Quick: What's the dollar value of a human life? Of a river? John D. Graham says he knows. As the White House point man who weighs every health and environmental rule to decide if it's worth the cost, he's a bureaucrat with power over life and death.

(John) Graham's specialty is a long-established but controversial number-crunching technique called cost-benefit analysis. Its purpose is to quantify, in dollars, every cost and every benefit of a possible course of action. Because Graham has spent his entire professional life working to enshrine it (and its near cousin, risk analysis) at the center of public policy, his nomination process was highly contentious. He got thirty-seven "No" votes in the Senate -- second only to Attorney General John Ashcroft, a better-known figure appointed to a much higher-profile office. Among the letters sent to the Senate about Graham was a critique signed by fifty-one academics; they charged that he had repeatedly lowballed health and environmental benefits, used "extreme and highly disputed" economic assumptions, and issued hard-and-fast opinions on complex medical and scientific topics in which he had no training. <snip>

Recently, OIRA has been asking EPA to include an "alternative estimate" for the dollar benefits of some rules, using lower figures for the value society places on a single human life. EPA uses $6.1 million as its basic figure for one "statistical life." The alternative figures, drawn from certain economists' studies of how people value risk, start at $3.7 million.

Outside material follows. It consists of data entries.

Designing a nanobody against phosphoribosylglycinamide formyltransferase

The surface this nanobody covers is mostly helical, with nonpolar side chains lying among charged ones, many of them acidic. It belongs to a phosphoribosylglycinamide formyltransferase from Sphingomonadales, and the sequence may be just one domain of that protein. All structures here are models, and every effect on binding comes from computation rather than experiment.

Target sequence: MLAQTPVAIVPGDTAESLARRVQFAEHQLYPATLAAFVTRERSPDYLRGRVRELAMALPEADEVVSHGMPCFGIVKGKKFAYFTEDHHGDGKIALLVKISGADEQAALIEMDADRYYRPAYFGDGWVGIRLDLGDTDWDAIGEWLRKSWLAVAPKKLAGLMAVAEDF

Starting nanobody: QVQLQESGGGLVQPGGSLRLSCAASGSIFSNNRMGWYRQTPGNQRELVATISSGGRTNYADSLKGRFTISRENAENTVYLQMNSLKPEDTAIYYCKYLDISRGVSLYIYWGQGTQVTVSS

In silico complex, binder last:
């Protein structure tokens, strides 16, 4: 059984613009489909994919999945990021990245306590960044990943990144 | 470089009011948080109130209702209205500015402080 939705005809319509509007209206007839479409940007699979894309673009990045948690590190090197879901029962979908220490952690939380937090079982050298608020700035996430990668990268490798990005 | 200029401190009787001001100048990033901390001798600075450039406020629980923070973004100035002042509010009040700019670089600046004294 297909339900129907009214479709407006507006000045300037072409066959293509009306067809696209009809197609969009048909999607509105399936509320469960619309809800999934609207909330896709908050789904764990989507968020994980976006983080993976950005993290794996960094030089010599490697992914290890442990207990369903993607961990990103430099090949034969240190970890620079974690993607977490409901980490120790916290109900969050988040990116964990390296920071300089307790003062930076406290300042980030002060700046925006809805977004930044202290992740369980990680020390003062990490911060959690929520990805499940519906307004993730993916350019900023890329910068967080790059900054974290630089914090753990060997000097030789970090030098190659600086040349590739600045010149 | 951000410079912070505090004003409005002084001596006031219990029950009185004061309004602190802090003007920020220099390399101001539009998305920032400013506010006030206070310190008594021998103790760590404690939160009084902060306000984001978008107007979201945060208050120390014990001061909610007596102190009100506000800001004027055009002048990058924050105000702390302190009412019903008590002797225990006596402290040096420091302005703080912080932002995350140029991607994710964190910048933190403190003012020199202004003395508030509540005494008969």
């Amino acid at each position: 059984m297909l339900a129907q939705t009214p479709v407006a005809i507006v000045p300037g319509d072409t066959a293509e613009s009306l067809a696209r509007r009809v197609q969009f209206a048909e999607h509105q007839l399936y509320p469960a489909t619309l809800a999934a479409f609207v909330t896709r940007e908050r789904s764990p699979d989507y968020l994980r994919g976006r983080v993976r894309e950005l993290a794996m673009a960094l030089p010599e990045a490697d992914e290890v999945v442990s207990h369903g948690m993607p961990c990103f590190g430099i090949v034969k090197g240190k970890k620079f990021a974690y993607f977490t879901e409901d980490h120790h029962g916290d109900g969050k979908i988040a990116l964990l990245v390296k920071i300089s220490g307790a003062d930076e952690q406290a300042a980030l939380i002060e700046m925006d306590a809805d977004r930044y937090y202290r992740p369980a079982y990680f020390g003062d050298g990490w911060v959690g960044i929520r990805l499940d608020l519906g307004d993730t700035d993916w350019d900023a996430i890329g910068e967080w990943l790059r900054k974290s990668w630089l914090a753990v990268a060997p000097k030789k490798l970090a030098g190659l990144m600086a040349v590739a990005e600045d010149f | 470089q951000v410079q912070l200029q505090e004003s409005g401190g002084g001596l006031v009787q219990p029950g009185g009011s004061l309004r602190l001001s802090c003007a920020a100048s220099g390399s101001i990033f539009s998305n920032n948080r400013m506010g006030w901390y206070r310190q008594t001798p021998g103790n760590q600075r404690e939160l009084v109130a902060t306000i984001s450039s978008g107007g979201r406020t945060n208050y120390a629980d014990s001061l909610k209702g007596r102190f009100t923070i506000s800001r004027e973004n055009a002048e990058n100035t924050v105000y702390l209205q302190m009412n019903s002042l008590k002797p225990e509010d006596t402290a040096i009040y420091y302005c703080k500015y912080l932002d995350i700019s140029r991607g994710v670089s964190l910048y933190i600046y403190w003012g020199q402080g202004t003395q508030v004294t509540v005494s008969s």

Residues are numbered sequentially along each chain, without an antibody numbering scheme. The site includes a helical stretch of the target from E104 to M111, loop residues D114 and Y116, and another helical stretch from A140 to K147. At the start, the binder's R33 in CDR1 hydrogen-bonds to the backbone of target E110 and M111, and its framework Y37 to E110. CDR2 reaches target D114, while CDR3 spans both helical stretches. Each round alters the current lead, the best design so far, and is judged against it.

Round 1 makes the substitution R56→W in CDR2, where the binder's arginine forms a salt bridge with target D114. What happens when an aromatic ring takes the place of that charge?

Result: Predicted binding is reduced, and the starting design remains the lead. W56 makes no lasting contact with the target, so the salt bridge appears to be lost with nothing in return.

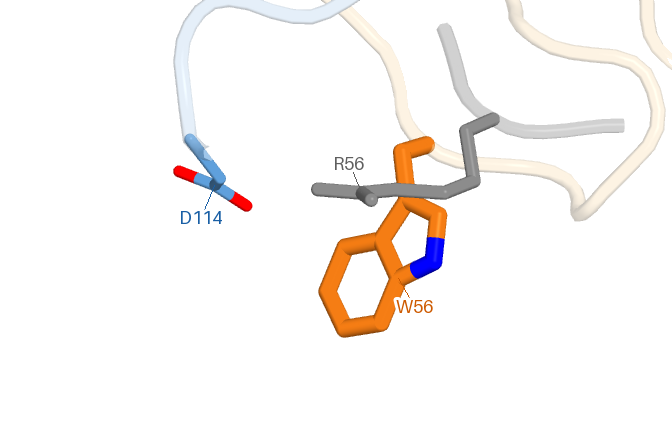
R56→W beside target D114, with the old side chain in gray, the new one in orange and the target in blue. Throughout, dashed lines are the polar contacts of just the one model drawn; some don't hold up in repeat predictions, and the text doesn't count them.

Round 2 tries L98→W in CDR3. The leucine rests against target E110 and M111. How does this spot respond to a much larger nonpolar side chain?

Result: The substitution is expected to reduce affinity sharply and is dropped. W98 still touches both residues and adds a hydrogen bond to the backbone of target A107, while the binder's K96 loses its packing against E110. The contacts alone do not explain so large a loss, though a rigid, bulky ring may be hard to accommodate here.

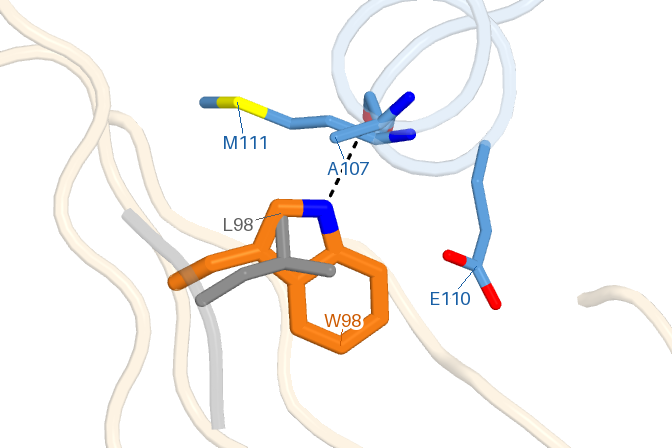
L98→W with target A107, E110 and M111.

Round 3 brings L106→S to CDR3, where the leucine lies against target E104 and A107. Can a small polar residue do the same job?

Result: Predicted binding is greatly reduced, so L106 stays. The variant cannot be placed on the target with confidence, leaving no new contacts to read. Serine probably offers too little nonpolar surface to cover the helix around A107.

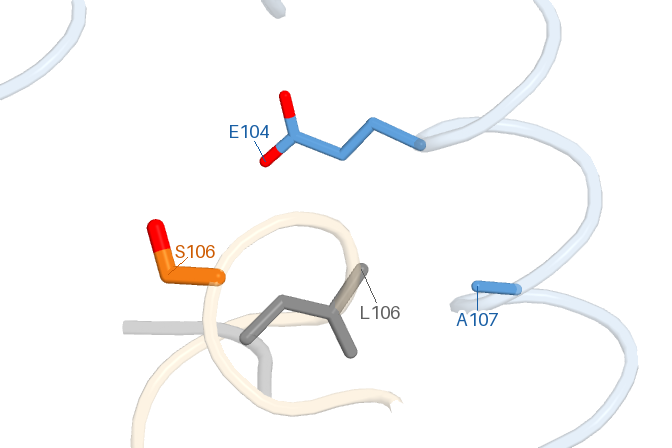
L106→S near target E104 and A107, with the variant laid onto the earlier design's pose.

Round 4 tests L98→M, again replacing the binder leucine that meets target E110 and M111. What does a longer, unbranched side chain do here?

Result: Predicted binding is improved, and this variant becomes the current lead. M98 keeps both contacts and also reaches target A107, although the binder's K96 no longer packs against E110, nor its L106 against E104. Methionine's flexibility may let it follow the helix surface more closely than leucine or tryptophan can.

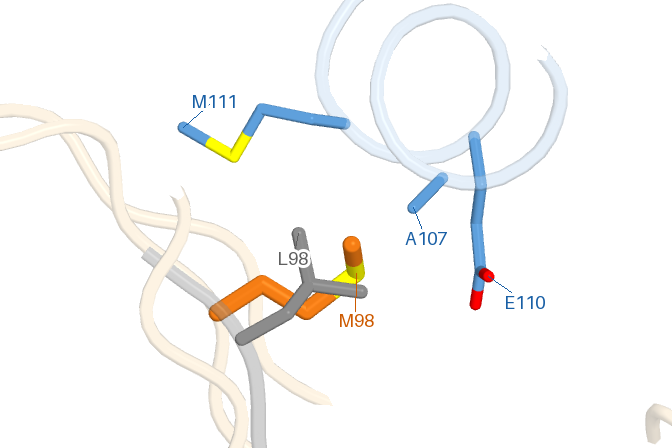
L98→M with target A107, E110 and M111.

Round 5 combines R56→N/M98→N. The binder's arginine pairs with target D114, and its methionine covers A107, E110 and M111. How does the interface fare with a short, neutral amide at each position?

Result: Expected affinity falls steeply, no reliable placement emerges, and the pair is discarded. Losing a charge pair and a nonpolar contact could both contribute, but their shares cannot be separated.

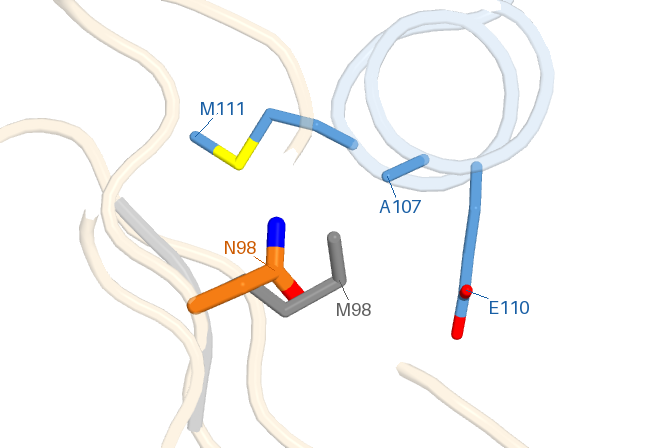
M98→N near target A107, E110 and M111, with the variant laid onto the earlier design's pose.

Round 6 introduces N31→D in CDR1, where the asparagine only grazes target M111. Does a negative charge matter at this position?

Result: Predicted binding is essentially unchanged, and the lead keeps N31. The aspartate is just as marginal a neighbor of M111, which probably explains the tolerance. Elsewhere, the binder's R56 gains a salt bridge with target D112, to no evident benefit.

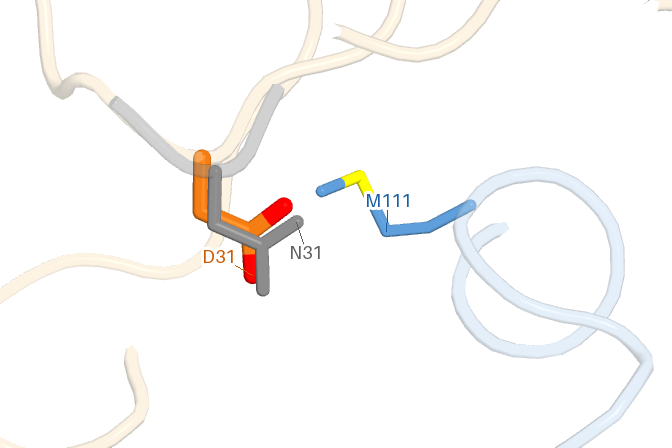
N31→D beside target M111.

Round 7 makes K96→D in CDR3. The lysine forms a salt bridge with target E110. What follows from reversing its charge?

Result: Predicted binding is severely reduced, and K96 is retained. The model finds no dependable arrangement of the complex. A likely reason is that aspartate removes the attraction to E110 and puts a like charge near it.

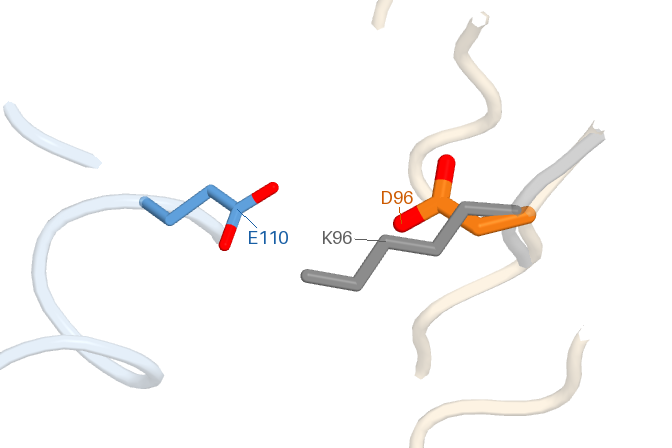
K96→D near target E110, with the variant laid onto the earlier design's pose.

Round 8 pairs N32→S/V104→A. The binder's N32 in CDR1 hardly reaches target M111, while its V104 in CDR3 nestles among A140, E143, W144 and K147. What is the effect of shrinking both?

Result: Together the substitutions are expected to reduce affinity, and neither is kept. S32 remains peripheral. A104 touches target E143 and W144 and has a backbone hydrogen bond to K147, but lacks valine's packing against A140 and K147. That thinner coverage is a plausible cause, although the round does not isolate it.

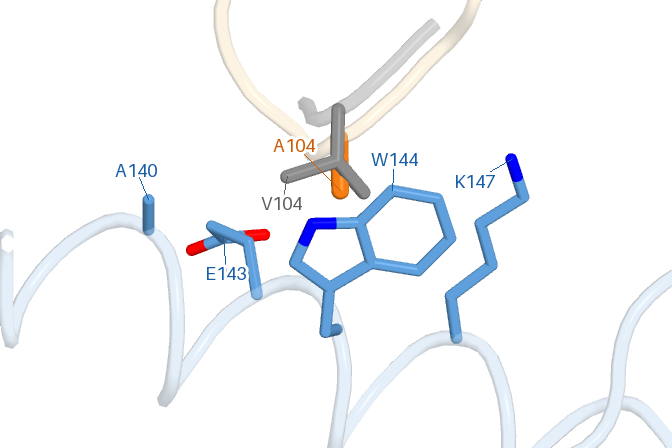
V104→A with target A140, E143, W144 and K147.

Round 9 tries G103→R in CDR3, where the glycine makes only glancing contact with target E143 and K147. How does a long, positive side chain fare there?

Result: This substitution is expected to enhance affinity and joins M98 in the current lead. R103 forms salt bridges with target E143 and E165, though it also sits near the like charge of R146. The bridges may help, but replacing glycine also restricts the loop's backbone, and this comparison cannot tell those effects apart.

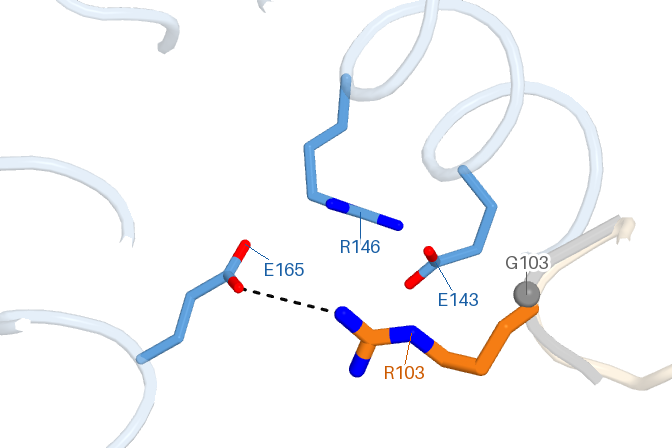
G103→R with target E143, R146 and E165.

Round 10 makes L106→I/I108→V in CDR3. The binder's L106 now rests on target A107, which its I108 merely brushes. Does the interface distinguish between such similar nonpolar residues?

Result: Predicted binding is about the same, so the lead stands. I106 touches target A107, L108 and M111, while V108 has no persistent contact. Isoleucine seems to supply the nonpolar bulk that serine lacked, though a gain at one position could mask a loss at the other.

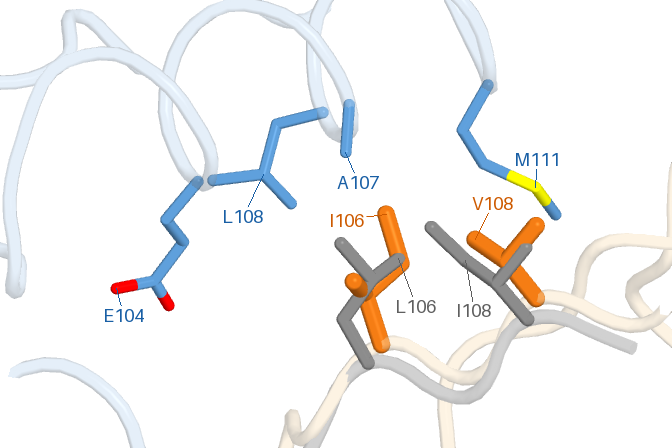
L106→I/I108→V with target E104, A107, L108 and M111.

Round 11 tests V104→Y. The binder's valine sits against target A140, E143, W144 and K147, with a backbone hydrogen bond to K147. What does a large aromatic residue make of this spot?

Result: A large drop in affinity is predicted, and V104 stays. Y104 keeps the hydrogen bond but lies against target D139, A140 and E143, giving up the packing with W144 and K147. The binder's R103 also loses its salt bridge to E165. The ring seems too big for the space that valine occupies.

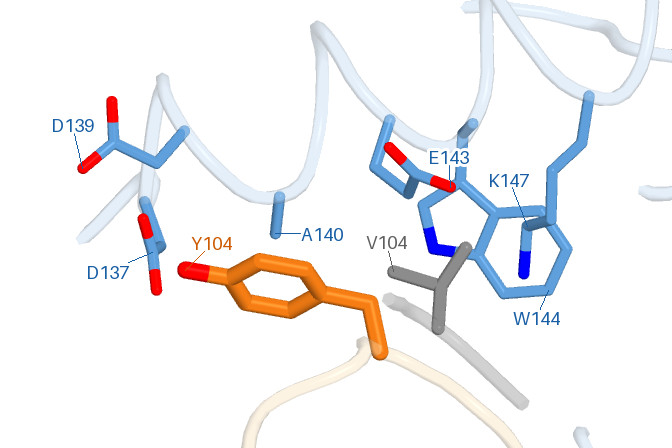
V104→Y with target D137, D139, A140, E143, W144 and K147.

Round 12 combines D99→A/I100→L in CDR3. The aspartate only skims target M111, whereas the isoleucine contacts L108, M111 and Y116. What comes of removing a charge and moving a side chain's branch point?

But the alternative estimate also assumes that the elderly are not willing to pay as much to protect themselves. It prices people seventy or older at 63 percent of people under seventy, or $2.3 million per elderly life. Applied to, say, air pollution -- which can be deadly to older people with vulnerable lungs -- figures like these make a rule look less valuable by an order of magnitude. <snip>

Most controversial of all was the Harvard Center for Risk Analysis, which Graham founded in 1989. Under Graham as director, up to 60 percent of the center's budget came from corporations, including Dow Chemical, Exxon, General Electric, Monsanto, and Union Carbide. The center has produced hundreds of diverse publications, including articles on daily dialysis for kidney patients and public attitudes about Alzheimer's. But some of its work under Graham seemed tailored to the lobbying needs of funders. A study paid for by the American Farm Bureau Federation, for instance, said that eliminating the most toxic pesticides could disrupt the food supply and lead to 1,000 premature deaths. (The idea that Americans would die of malnutrition from lack of pest control, wrote three scientists at Consumers Union, was "not remotely credible.")


http://www.nrdc.org/onearth/03spr/graham1.asp?r=n


They supposedly value life at 6.1 million (2.3 million if you are 70 or older) - do a cost-benefit analysis and then they throw out the data when it look like human life is more valuable than the cost to industry.